**Problem statement**
The lines to repeat are those below from the one containing "Student: What about" down to the one containing "Target sequence, possibly", both included; reproduce them exactly and nothing else.

———

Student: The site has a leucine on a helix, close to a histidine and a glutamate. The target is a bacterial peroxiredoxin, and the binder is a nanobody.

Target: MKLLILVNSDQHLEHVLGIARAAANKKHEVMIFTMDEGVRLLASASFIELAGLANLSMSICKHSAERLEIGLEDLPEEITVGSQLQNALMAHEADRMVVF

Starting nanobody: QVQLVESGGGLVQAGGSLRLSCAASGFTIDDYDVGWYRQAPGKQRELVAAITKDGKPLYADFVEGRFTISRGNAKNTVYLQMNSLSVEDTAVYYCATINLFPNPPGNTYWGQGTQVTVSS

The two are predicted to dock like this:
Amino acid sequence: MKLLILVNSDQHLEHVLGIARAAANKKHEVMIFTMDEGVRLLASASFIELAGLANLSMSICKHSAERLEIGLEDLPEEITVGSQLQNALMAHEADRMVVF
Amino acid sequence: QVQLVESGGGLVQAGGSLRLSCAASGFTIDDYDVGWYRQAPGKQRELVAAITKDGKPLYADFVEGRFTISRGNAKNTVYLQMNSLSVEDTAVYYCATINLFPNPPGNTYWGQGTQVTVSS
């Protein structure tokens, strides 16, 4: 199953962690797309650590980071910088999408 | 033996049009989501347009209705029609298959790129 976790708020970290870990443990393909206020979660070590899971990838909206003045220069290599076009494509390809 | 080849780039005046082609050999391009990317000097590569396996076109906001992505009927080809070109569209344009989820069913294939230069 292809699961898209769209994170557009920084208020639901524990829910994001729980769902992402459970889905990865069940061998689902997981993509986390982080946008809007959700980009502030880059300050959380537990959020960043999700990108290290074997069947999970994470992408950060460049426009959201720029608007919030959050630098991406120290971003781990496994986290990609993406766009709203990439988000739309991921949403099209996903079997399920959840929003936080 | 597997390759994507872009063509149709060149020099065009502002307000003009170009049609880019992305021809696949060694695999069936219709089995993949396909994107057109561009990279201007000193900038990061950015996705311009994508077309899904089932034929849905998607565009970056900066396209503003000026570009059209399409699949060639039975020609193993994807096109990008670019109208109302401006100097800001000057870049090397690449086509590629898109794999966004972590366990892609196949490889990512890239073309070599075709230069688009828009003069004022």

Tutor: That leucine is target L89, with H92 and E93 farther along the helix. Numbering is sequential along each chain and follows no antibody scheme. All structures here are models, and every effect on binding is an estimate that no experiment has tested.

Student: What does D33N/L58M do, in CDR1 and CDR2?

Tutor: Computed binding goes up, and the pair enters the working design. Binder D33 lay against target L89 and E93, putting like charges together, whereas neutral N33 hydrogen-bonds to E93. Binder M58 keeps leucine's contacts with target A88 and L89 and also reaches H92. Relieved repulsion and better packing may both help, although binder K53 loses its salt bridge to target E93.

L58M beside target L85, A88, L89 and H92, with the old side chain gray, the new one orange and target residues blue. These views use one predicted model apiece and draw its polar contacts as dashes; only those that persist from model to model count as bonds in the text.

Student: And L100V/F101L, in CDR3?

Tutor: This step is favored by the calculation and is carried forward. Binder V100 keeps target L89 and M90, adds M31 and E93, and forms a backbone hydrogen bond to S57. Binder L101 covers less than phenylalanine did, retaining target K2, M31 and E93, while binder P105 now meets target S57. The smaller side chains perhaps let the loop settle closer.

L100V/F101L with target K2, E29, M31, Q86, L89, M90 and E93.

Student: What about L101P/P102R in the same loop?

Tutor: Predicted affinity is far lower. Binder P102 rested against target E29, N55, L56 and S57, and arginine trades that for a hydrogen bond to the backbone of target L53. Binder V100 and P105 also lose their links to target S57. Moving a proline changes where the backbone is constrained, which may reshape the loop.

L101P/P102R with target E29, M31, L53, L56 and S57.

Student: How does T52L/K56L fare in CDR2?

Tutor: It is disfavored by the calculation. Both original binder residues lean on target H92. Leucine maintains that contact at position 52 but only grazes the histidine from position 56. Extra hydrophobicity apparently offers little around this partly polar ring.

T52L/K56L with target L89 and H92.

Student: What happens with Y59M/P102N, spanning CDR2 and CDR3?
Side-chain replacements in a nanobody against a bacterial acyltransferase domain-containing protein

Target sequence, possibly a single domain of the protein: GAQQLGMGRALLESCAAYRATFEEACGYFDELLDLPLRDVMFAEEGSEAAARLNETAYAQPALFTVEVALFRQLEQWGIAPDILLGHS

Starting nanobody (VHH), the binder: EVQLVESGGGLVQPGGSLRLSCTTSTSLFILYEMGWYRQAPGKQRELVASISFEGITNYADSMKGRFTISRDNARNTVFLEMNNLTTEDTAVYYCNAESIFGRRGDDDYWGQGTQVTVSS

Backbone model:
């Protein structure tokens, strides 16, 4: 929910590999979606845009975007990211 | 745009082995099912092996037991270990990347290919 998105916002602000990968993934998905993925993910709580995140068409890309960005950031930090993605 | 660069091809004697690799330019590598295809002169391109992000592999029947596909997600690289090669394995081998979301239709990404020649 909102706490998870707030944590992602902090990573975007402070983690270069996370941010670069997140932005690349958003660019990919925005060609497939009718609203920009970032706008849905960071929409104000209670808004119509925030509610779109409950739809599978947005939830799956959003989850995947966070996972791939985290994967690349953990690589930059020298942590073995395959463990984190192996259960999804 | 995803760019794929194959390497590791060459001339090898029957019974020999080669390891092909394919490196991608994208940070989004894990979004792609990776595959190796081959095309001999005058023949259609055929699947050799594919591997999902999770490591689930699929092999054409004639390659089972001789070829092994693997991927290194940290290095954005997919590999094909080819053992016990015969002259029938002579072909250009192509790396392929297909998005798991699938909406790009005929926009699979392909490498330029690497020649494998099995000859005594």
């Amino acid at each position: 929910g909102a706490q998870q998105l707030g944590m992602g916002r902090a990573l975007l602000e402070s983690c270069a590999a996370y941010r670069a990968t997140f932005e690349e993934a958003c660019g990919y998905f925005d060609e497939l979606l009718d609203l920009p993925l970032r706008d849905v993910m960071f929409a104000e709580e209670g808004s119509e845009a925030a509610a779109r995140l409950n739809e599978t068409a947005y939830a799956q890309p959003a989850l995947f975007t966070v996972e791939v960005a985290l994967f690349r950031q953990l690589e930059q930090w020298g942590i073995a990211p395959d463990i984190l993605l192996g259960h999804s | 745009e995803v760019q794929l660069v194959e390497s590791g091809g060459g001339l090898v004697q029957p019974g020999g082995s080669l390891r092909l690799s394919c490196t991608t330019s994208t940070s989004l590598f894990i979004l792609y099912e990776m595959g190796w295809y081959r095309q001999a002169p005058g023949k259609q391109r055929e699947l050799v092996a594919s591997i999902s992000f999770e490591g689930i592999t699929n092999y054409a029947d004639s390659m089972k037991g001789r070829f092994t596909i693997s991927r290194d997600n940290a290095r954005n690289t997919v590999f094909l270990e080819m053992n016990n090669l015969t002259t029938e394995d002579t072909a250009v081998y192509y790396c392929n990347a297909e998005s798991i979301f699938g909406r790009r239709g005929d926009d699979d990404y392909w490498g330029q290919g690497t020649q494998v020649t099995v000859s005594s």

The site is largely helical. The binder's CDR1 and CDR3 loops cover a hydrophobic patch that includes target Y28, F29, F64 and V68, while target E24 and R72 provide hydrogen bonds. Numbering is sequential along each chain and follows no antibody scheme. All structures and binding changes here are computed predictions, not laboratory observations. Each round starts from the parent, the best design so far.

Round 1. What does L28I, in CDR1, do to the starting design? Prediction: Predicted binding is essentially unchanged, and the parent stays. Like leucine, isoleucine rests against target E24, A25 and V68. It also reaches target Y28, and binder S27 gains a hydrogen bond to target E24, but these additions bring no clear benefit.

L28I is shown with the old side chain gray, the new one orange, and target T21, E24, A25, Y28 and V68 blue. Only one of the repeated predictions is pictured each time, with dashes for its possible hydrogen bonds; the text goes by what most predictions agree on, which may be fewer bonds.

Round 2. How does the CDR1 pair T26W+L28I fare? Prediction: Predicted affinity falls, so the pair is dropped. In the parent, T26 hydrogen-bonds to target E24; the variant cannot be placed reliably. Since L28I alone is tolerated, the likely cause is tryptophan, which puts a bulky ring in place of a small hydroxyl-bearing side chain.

———

**Completed exercise**
Student: What about L101P/P102R in the same loop?

Tutor: Predicted affinity is far lower. Binder P102 rested against target E29, N55, L56 and S57, and arginine trades that for a hydrogen bond to the backbone of target L53. Binder V100 and P105 also lose their links to target S57. Moving a proline changes where the backbone is constrained, which may reshape the loop.

L101P/P102R with target E29, M31, L53, L56 and S57.

Student: How does T52L/K56L fare in CDR2?

Tutor: It is disfavored by the calculation. Both original binder residues lean on target H92. Leucine maintains that contact at position 52 but only grazes the histidine from position 56. Extra hydrophobicity apparently offers little around this partly polar ring.

T52L/K56L with target L89 and H92.

Student: What happens with Y59M/P102N, spanning CDR2 and CDR3?
Side-chain replacements in a nanobody against a bacterial acyltransferase domain-containing protein

Target sequence, possibly a single domain of the protein: GAQQLGMGRALLESCAAYRATFEEACGYFDELLDLPLRDVMFAEEGSEAAARLNETAYAQPALFTVEVALFRQLEQWGIAPDILLGHS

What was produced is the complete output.